5 Possible Problems with Hierarchical Model

5.1 Issues in Hierarchical Modeling

We found that convergence of parameter estimates can sometimes be difficult to achieve, especially when fitting models with random slopes or higher levels of nesting. Some researchers have found that convergence problems may occur if the outcome is skewed for certain clusters or if there is quasi or complete separation. Such phenomena destroy the variability within clusters which is essential to obtaining the solutions. In addition, including too many random effects may not be computationally possible (Schabenberger 2005).

We also found what other researchers did; for hierarchical logistic models for nested binary data, it is often not feasible to estimate random effects for both intercepts and slopes at the same time in a model. Newsom (2002) showed that we can have models with too many parameters to be estimated given the number of covariance elements included. Others found that such models can lead to severe convergence problems , which can limit the modeling. Before fitting these conditional models, McMahon et al. (2006) suggested that one should determine whether there is significant cluster interdependence to justify the use of multilevel modeling. Irimata and Wilson (2017) through simulation gave some further guidance.
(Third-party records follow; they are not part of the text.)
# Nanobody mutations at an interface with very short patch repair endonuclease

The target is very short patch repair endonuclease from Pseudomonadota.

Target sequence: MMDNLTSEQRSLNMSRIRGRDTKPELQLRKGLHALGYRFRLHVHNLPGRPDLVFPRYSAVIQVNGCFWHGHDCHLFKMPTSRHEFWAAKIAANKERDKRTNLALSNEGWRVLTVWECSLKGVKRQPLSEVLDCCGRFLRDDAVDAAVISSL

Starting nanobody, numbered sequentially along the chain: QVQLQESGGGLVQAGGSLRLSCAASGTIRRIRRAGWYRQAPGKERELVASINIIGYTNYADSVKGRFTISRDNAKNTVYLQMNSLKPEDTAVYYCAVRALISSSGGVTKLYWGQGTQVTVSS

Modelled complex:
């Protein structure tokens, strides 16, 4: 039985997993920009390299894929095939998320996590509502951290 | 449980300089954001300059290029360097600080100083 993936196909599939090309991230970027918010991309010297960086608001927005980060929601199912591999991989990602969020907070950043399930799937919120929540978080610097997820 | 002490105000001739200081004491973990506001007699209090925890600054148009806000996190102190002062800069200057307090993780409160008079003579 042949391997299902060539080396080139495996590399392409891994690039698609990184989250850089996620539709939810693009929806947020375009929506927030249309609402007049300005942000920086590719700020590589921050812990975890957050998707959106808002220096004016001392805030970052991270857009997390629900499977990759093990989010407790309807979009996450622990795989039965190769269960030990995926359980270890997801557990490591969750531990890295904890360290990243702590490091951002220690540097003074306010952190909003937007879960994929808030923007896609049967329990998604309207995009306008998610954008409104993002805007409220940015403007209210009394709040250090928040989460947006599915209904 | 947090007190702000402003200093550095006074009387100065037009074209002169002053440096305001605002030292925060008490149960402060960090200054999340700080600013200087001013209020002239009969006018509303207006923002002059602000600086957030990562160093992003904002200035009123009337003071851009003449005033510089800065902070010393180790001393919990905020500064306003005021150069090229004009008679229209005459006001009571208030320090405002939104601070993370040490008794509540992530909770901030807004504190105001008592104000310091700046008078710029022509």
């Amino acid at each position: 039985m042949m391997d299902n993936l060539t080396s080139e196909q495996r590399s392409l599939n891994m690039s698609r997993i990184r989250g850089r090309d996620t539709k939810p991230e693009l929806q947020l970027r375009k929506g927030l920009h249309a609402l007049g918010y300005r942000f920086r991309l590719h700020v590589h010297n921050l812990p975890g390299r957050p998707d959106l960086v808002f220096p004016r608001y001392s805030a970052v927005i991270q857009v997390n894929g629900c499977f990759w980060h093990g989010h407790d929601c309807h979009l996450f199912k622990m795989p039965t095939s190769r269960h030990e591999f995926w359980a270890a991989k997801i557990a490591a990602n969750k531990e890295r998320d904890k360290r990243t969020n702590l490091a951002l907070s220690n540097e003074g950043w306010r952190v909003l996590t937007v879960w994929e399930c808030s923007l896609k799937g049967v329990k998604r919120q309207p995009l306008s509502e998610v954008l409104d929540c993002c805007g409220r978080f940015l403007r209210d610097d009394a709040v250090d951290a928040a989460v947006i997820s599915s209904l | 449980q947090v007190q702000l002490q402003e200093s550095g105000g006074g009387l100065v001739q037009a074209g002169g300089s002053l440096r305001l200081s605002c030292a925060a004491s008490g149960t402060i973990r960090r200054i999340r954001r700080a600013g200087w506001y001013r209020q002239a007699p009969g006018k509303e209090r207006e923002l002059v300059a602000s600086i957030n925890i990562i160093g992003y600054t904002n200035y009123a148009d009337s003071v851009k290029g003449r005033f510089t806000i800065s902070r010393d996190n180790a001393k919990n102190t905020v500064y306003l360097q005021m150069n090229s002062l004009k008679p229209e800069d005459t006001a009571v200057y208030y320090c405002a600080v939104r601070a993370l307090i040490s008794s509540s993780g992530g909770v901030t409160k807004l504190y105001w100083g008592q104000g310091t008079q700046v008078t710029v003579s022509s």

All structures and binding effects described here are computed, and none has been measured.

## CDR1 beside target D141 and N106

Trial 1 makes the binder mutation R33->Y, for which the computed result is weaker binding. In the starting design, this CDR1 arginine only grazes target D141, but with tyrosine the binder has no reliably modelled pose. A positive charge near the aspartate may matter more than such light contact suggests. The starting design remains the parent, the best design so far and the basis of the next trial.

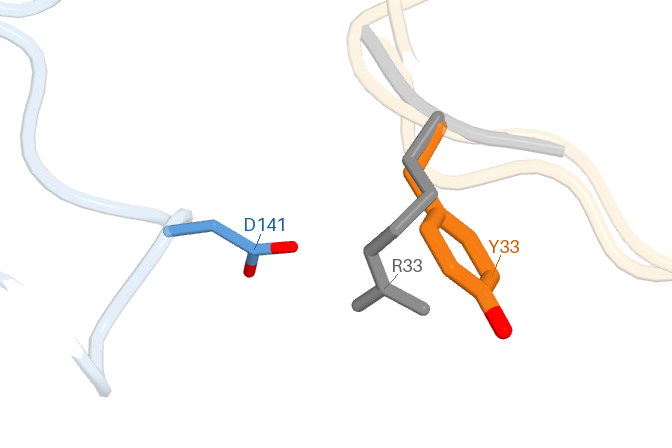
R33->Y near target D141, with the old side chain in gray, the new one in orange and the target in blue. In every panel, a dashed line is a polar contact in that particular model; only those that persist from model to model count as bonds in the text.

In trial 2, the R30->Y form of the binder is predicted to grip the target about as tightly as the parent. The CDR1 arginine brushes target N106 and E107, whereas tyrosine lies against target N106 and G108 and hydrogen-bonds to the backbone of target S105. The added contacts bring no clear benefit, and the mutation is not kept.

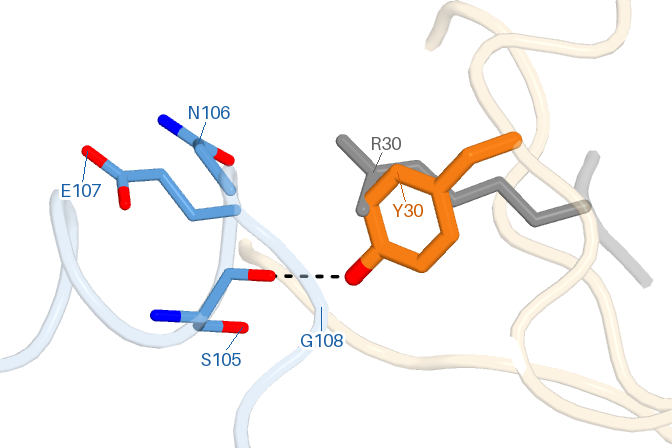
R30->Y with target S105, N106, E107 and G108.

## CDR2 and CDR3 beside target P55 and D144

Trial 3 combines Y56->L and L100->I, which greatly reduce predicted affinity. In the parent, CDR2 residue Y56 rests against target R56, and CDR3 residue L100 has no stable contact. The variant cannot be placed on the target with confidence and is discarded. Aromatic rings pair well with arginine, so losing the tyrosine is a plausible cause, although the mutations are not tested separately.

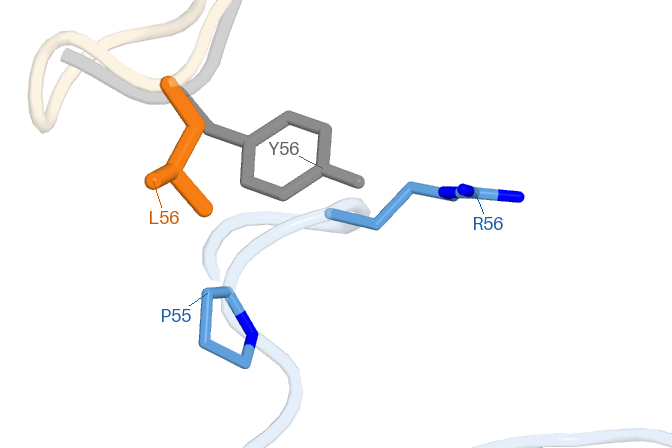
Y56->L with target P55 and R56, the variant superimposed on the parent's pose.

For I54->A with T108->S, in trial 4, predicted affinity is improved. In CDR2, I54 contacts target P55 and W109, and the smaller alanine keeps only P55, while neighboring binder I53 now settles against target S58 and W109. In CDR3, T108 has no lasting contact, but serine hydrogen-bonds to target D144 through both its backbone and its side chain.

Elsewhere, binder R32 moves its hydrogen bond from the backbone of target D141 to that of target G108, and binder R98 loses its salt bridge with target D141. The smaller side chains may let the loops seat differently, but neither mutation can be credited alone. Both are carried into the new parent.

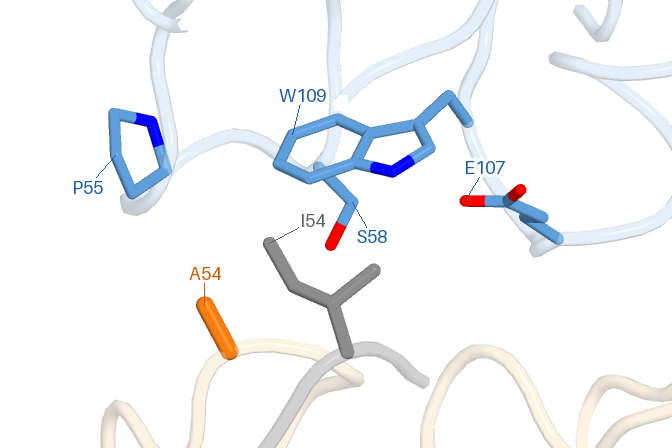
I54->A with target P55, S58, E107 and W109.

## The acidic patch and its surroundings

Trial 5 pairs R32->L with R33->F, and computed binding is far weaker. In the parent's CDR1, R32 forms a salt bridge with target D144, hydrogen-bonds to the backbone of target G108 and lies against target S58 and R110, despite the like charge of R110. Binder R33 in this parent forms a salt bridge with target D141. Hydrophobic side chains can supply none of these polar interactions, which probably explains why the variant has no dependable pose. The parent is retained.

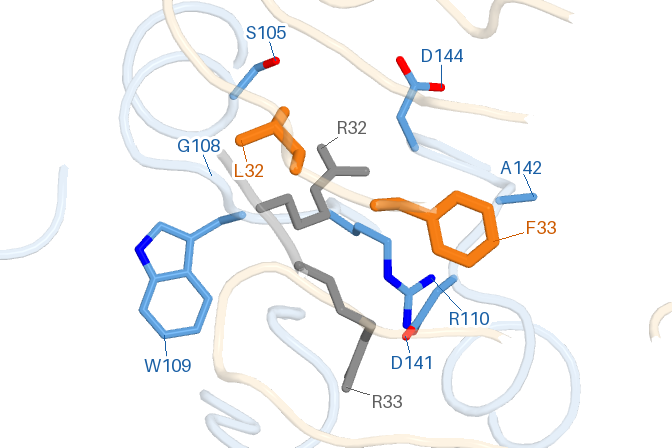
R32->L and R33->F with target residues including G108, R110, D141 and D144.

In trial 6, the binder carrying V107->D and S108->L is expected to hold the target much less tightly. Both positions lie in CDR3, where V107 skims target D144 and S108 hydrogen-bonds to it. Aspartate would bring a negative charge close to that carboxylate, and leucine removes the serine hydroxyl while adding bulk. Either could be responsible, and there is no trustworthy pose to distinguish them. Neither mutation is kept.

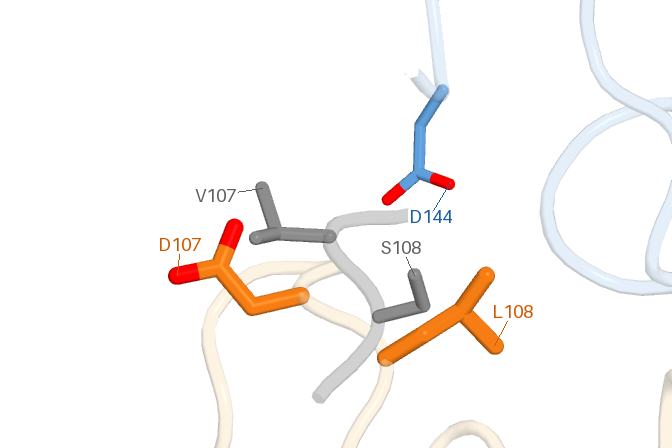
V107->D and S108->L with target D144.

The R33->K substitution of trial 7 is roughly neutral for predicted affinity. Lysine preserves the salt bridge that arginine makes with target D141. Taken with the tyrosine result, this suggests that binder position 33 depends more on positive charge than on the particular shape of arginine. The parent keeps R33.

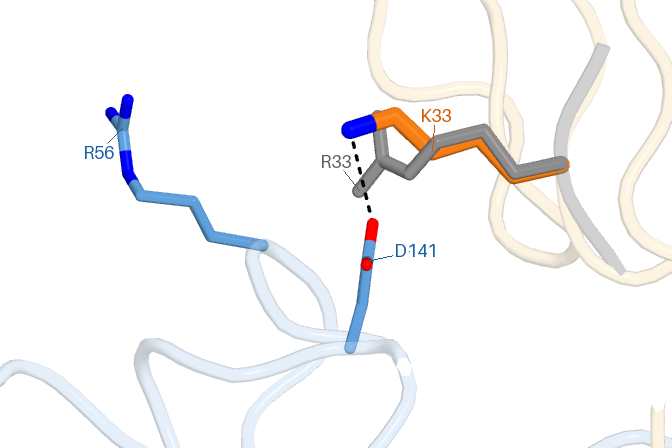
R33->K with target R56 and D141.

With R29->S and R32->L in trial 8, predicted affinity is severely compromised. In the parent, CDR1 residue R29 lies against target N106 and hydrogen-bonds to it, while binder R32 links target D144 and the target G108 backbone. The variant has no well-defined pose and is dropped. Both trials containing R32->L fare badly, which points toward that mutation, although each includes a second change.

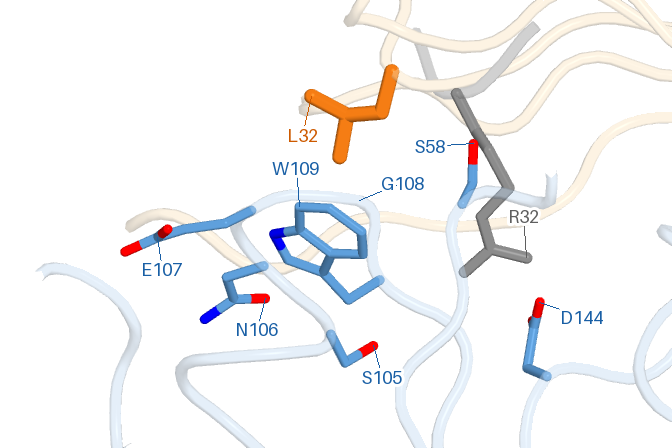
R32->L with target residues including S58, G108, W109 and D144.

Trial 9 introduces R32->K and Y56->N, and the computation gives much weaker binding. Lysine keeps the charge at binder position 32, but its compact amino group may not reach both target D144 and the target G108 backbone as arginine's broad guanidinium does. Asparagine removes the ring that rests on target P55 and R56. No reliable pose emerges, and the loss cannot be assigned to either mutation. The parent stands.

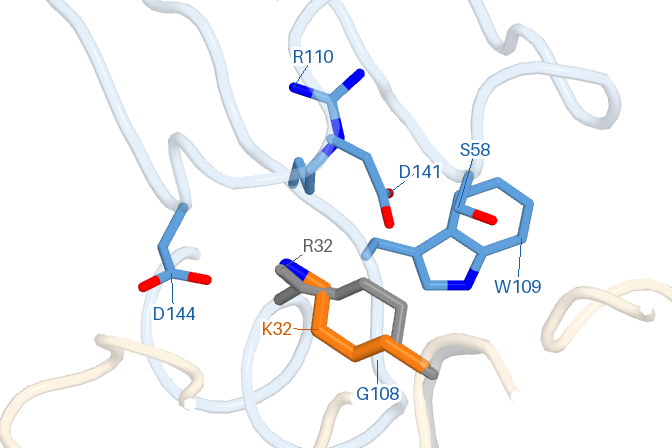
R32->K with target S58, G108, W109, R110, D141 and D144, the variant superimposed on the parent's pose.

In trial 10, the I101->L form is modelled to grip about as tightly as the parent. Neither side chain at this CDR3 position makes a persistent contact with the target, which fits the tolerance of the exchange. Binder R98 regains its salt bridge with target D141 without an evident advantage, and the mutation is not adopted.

Regardless of the number of clusters, Austin (2010) found that for all statistical software procedures, the estimation of variance components tended to be poor when there were only five subjects per cluster. The number of clusters on the mean number of quadrature points was negligible. However, when the random effects were large, Rodriquez and Goldman (1995) found substantial decreases in the estimation of fixed effects and/or variance components. They also found that there was bias in the estimation when the number of subjects per cluster was small.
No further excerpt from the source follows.